Disease status was self-reported, not medically confirmed. The reported accuracy of self-reported diagnoses is inconsistent in the literature, but population studies in northern Norway support agreement between self-reported MI and medical records [33, 34]. There is however more uncertainty connected to the validity of self-reporting of stroke [3335]; Njølstad [33] found considerable over-reporting of strokes, largely explained by the phrasing of the question to include transient ischaemic attacks. Tretli et al. [34] found poor agreement between self-reported stroke and medical records in the Finnmark population, while in Tromsø Engstad et al. [35] observed self-report to be consistent with results from clinical examinations. Utsi et al. [36] found self-reported angina and MI among Sami in Finnmark to correspond well with medical records and ECG. We have examined the relationship between self-reported angina and a two-item version of the Rose angina questionnaire. Among women reporting lifetime angina, 32% reported having symptoms consistent with angina. Only 4% of those without a history of angina reported having such symptoms. In men, the proportions were 35% and 7%, respectively (data not shown). This may provide some support to the validity of the self-reported data. In light of this, and results from previous studies using a comparable formulation of questions in similar populations [3436], we believe that our estimates are valid, given that our ambition was to identify individuals who have ever experienced angina, MI and/or cerebral stroke/brain haemorrhage.
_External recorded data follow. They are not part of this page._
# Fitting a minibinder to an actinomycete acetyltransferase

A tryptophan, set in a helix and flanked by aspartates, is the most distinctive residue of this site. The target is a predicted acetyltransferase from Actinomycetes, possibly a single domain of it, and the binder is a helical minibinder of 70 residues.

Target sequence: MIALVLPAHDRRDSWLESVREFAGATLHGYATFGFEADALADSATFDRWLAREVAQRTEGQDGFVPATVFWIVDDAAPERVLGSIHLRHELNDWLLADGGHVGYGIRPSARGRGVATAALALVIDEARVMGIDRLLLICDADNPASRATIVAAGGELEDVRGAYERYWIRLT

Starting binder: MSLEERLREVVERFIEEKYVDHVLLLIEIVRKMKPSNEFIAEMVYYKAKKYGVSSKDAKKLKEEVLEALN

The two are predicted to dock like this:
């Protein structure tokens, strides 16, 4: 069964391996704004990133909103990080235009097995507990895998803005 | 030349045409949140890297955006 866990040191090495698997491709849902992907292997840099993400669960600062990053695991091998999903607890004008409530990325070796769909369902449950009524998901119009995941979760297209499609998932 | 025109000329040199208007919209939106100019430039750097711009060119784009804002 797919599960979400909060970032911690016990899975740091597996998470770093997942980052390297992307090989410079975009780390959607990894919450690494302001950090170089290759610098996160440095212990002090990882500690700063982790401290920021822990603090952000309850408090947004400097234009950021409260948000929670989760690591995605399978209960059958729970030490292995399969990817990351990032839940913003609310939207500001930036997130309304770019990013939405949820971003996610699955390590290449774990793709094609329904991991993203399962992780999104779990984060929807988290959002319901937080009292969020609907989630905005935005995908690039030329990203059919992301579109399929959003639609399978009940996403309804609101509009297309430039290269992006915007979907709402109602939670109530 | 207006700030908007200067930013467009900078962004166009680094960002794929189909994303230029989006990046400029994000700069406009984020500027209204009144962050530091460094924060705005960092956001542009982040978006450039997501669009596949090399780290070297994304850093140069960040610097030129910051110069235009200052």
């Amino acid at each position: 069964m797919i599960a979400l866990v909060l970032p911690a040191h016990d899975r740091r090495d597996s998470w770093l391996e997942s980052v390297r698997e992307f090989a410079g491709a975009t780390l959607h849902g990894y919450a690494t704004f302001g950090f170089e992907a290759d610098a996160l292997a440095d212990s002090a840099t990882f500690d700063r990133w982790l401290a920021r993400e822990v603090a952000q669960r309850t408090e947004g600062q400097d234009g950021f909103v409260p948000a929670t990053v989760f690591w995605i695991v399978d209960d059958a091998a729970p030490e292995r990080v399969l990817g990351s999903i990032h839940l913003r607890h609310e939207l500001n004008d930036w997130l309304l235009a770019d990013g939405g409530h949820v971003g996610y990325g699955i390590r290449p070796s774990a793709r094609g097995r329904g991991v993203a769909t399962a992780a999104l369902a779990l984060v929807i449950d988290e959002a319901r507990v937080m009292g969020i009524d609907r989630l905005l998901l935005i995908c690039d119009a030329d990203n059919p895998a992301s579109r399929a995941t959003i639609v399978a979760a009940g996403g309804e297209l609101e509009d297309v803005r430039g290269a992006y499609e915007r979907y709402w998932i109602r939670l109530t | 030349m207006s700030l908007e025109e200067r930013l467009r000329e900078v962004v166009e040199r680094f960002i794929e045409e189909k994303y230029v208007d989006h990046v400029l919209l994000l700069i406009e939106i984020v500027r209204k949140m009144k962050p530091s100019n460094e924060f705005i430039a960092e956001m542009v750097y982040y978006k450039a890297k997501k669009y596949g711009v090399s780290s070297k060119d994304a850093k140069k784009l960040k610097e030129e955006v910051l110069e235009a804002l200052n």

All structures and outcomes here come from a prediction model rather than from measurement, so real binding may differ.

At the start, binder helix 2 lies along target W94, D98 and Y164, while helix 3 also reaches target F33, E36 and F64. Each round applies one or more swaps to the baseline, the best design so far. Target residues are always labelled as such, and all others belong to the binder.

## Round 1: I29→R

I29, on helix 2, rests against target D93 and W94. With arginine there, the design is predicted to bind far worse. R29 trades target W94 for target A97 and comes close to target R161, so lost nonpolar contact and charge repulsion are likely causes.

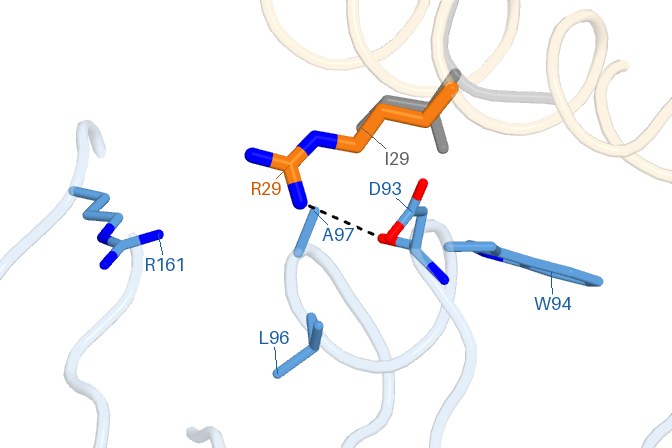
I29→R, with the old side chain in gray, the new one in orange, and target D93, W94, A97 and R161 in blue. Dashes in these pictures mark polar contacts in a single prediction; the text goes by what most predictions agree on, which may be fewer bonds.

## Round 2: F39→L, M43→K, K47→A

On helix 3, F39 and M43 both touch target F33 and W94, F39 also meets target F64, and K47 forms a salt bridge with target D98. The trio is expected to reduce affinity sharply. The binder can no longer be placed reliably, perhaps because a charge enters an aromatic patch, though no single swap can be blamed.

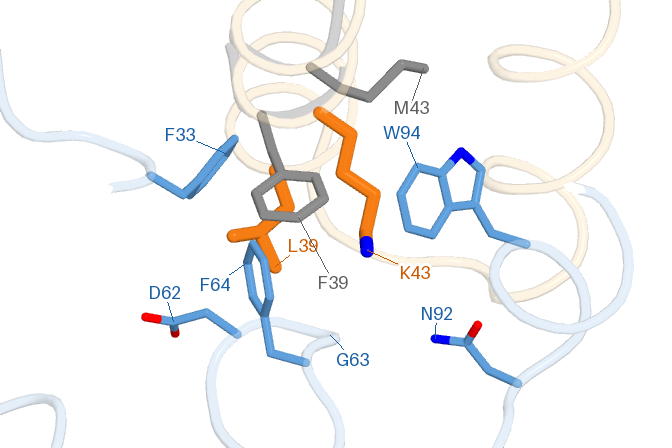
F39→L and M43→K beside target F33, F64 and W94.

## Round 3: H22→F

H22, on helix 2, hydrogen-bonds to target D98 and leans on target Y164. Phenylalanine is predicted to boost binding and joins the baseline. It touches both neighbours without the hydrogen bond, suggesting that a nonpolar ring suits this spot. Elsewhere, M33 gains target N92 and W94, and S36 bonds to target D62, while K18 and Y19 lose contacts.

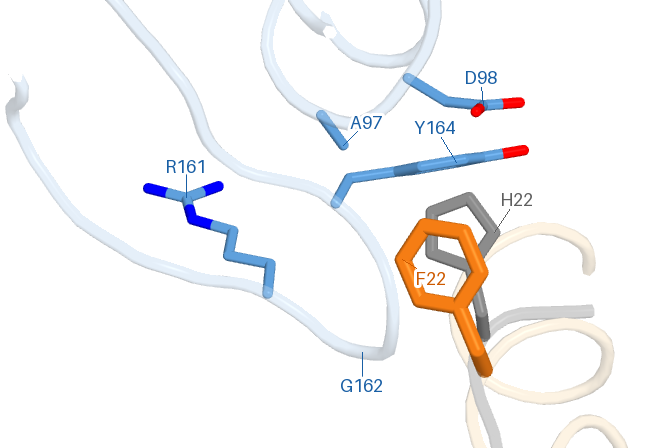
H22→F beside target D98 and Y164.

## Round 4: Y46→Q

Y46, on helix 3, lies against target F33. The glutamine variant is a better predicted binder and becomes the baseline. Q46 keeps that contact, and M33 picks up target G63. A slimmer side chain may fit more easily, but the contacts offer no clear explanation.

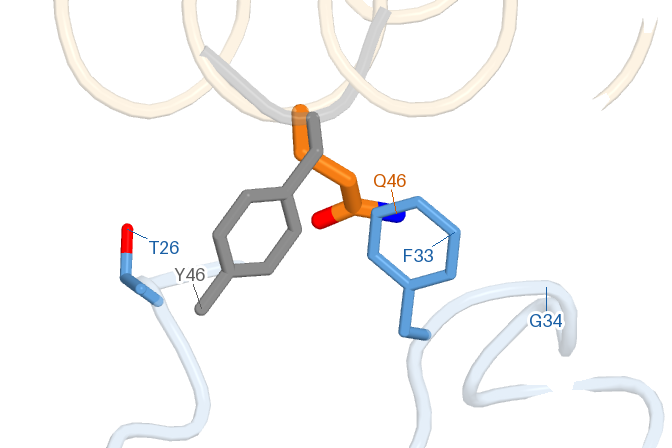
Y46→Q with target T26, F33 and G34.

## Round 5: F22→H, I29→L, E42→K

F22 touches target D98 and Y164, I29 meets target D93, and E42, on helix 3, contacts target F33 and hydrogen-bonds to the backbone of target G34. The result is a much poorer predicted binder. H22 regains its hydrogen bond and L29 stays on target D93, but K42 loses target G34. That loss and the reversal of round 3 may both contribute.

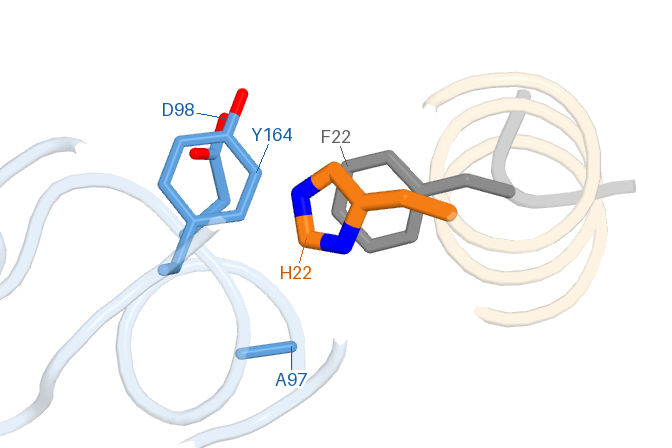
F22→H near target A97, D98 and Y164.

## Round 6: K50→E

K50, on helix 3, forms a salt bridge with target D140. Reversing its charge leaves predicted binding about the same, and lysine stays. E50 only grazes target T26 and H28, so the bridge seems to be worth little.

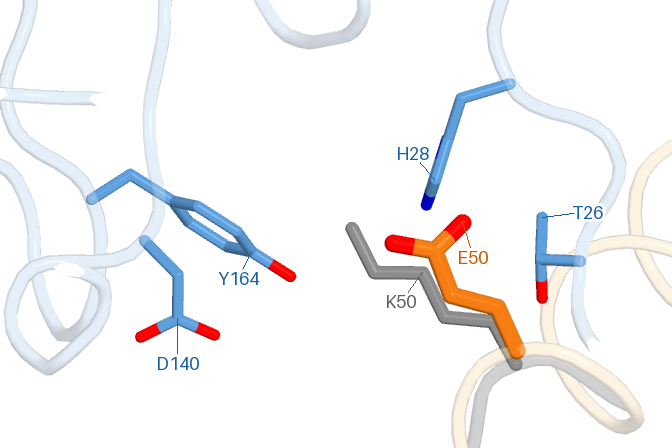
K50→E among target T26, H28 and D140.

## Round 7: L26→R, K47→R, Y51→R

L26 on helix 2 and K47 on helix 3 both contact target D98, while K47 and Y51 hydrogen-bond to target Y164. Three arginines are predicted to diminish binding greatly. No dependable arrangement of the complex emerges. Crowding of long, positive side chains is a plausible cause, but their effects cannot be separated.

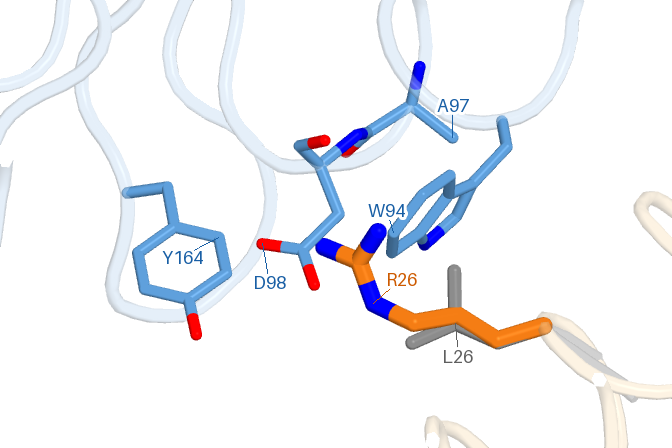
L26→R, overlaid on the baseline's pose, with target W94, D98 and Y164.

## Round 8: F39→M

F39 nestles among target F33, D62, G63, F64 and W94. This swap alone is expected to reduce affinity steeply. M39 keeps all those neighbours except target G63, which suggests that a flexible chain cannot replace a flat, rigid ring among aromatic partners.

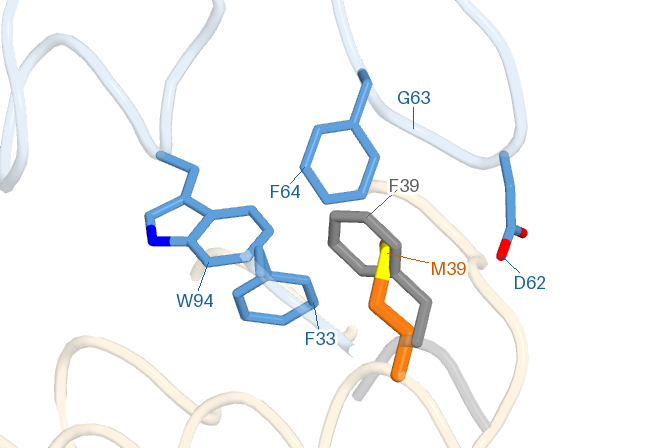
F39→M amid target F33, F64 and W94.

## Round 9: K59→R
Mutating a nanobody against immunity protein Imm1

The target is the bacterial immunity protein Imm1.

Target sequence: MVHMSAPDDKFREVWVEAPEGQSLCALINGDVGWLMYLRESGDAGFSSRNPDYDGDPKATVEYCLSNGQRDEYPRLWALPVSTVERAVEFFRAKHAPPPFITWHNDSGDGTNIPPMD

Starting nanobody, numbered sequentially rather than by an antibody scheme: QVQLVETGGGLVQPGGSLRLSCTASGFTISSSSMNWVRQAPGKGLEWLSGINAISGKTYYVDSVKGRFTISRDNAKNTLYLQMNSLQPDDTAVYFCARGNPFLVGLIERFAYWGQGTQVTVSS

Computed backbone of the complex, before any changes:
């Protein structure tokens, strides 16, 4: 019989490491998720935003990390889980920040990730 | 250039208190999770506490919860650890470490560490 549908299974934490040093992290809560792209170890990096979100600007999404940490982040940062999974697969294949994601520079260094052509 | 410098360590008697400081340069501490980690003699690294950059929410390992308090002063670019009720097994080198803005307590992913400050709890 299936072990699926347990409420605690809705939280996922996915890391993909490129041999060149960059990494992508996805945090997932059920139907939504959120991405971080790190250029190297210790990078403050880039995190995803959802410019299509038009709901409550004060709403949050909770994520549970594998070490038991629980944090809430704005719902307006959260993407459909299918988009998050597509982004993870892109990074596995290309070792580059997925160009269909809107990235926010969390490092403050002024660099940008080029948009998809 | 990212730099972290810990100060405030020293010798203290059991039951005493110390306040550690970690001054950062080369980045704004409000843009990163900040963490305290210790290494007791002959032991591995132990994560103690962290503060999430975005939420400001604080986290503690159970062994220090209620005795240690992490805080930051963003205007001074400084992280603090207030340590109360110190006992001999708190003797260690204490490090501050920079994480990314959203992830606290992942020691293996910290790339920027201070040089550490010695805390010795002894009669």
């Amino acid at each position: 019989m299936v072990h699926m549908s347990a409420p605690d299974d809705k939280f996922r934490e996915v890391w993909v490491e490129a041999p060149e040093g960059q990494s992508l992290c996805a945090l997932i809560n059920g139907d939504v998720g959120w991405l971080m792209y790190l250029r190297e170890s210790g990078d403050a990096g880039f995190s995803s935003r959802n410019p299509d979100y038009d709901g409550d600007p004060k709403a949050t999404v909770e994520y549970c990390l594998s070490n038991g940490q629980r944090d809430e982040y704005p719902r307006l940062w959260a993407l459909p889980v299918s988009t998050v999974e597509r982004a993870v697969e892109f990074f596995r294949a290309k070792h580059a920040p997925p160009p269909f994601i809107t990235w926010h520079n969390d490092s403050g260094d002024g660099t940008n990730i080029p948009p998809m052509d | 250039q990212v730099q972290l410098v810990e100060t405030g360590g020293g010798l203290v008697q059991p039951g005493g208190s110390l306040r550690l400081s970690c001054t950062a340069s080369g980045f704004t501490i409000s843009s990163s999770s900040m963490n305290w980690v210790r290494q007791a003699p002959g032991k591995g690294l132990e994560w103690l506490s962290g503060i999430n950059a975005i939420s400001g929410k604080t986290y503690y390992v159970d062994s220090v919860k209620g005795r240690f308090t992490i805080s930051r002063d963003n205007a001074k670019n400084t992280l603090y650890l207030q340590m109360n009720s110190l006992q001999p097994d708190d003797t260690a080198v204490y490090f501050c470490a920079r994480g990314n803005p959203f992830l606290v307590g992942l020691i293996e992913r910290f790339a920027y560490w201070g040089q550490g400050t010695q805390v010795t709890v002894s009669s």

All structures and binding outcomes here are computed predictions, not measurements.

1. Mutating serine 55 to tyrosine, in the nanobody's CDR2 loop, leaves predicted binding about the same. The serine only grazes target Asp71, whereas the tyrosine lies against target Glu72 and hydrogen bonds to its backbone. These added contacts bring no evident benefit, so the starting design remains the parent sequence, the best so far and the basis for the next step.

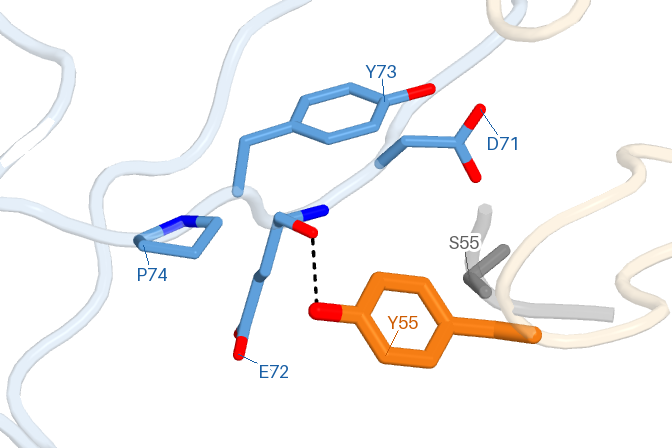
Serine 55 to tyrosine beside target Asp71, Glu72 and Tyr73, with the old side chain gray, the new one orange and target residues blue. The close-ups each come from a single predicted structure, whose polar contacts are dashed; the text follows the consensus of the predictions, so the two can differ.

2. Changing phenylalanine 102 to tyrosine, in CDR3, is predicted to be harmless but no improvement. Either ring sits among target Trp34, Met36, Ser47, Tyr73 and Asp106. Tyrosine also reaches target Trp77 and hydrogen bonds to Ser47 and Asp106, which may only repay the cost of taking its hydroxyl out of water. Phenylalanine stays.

We have limited information about non-responders other than that they tended to be young, single and male; we do not know the Sami participation rate as the information on ethnicity was ascertained by self-report [4]. The participation rate of 61% could have introduced selection bias. It is difficult to assess the direction of the selection bias while we lack information about the non-participants’ risks factor pattern and CVD status [4]. Nevertheless, differences between responders and non-responder are often important but seldom so great that studies are irrevocably undermined [37].

Strengths

A relatively good response rate (61%) and a fairly large sample have enabled a comparative analysis within the Sami population. With the exception of Nordland county, the sample is representative for the general rural Sami population in the region [4]. Such an in-depth analysis of CVD burden within the Sami population has never been done with regard to marginalisation and minority/majority status. This study also targets sociocultural systems within the Sami population as a unit of analysis and thus adds to the knowledge of the social determinants of health in the Sami population in Norway.

Conclusions

This study showed that marginalised Sami living in Norwegian dominated areas were more than twice as likely as non-marginalised Sami from Sami majority areas to report lifetime cardiovascular disease (CVD). Moderate to no intermediate effects were seen after including established CVD risk factors, which suggest little difference in lifestyle related factors. Chronic stress exposure following marginalisation may however be a plausible explanation for some of the observed excess of CVD. Our cross-sectional study design does not however allow any conclusion with regard to causality and risk.